Exercise details >> Give back the entries that follow exactly as written. Any picture gets left out.

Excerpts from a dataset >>
===
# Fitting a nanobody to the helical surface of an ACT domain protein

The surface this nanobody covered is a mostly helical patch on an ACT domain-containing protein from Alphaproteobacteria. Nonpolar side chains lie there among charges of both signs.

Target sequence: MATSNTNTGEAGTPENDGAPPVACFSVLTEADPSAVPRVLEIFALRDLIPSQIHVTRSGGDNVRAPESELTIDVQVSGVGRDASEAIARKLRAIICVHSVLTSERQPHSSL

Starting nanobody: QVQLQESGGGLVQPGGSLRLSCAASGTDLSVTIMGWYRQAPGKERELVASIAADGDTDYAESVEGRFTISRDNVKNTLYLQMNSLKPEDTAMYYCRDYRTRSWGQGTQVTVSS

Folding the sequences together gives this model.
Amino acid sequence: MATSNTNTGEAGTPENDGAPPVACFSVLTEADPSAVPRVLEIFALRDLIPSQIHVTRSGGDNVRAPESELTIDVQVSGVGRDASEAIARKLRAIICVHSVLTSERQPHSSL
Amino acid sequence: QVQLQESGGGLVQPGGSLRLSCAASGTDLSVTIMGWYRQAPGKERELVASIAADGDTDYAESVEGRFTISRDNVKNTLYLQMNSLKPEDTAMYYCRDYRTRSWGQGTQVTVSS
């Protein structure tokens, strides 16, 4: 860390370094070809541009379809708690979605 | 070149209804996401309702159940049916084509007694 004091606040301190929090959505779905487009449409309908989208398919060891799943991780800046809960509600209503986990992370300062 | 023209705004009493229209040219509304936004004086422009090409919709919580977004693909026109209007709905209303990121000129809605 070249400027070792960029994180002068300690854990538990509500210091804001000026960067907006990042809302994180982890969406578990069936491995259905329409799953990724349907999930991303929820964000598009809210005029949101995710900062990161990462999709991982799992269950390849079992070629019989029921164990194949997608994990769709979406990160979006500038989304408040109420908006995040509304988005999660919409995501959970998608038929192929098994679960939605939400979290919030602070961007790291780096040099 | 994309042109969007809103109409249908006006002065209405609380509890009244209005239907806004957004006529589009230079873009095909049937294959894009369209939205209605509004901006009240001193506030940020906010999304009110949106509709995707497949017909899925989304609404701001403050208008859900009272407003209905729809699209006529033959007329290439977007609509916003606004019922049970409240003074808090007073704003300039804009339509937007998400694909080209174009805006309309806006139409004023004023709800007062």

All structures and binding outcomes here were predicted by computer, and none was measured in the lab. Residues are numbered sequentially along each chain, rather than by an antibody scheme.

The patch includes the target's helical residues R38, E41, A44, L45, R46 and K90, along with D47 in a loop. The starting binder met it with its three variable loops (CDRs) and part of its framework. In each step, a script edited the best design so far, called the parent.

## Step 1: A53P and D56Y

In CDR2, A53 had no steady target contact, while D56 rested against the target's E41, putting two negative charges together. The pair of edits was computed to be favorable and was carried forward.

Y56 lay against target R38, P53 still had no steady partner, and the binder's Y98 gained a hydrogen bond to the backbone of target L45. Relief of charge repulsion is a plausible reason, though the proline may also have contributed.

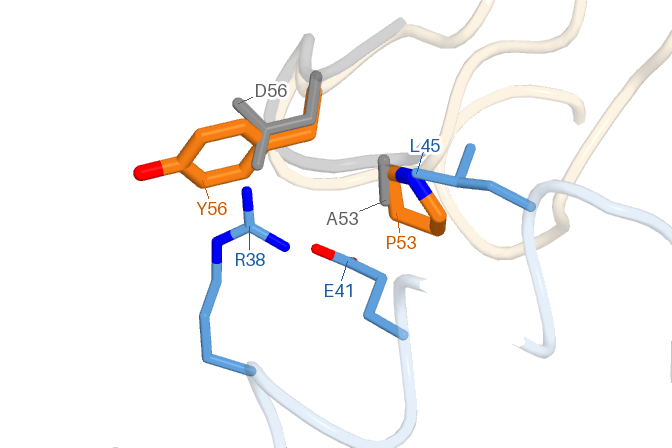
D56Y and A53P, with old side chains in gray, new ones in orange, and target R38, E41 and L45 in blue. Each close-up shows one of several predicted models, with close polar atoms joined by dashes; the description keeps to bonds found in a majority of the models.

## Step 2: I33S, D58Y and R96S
===
Completed task >>
# Fitting a nanobody to the helical surface of an ACT domain protein

The surface this nanobody covered is a mostly helical patch on an ACT domain-containing protein from Alphaproteobacteria. Nonpolar side chains lie there among charges of both signs.

Target sequence: MATSNTNTGEAGTPENDGAPPVACFSVLTEADPSAVPRVLEIFALRDLIPSQIHVTRSGGDNVRAPESELTIDVQVSGVGRDASEAIARKLRAIICVHSVLTSERQPHSSL

Starting nanobody: QVQLQESGGGLVQPGGSLRLSCAASGTDLSVTIMGWYRQAPGKERELVASIAADGDTDYAESVEGRFTISRDNVKNTLYLQMNSLKPEDTAMYYCRDYRTRSWGQGTQVTVSS

Folding the sequences together gives this model.
Amino acid sequence: MATSNTNTGEAGTPENDGAPPVACFSVLTEADPSAVPRVLEIFALRDLIPSQIHVTRSGGDNVRAPESELTIDVQVSGVGRDASEAIARKLRAIICVHSVLTSERQPHSSL
Amino acid sequence: QVQLQESGGGLVQPGGSLRLSCAASGTDLSVTIMGWYRQAPGKERELVASIAADGDTDYAESVEGRFTISRDNVKNTLYLQMNSLKPEDTAMYYCRDYRTRSWGQGTQVTVSS
């Protein structure tokens, strides 16, 4: 860390370094070809541009379809708690979605 | 070149209804996401309702159940049916084509007694 004091606040301190929090959505779905487009449409309908989208398919060891799943991780800046809960509600209503986990992370300062 | 023209705004009493229209040219509304936004004086422009090409919709919580977004693909026109209007709905209303990121000129809605 070249400027070792960029994180002068300690854990538990509500210091804001000026960067907006990042809302994180982890969406578990069936491995259905329409799953990724349907999930991303929820964000598009809210005029949101995710900062990161990462999709991982799992269950390849079992070629019989029921164990194949997608994990769709979406990160979006500038989304408040109420908006995040509304988005999660919409995501959970998608038929192929098994679960939605939400979290919030602070961007790291780096040099 | 994309042109969007809103109409249908006006002065209405609380509890009244209005239907806004957004006529589009230079873009095909049937294959894009369209939205209605509004901006009240001193506030940020906010999304009110949106509709995707497949017909899925989304609404701001403050208008859900009272407003209905729809699209006529033959007329290439977007609509916003606004019922049970409240003074808090007073704003300039804009339509937007998400694909080209174009805006309309806006139409004023004023709800007062």

All structures and binding outcomes here were predicted by computer, and none was measured in the lab. Residues are numbered sequentially along each chain, rather than by an antibody scheme.

The patch includes the target's helical residues R38, E41, A44, L45, R46 and K90, along with D47 in a loop. The starting binder met it with its three variable loops (CDRs) and part of its framework. In each step, a script edited the best design so far, called the parent.

## Step 1: A53P and D56Y

In CDR2, A53 had no steady target contact, while D56 rested against the target's E41, putting two negative charges together. The pair of edits was computed to be favorable and was carried forward.

Y56 lay against target R38, P53 still had no steady partner, and the binder's Y98 gained a hydrogen bond to the backbone of target L45. Relief of charge repulsion is a plausible reason, though the proline may also have contributed.

D56Y and A53P, with old side chains in gray, new ones in orange, and target R38, E41 and L45 in blue. Each close-up shows one of several predicted models, with close polar atoms joined by dashes; the description keeps to bonds found in a majority of the models.

## Step 2: I33S, D58Y and R96S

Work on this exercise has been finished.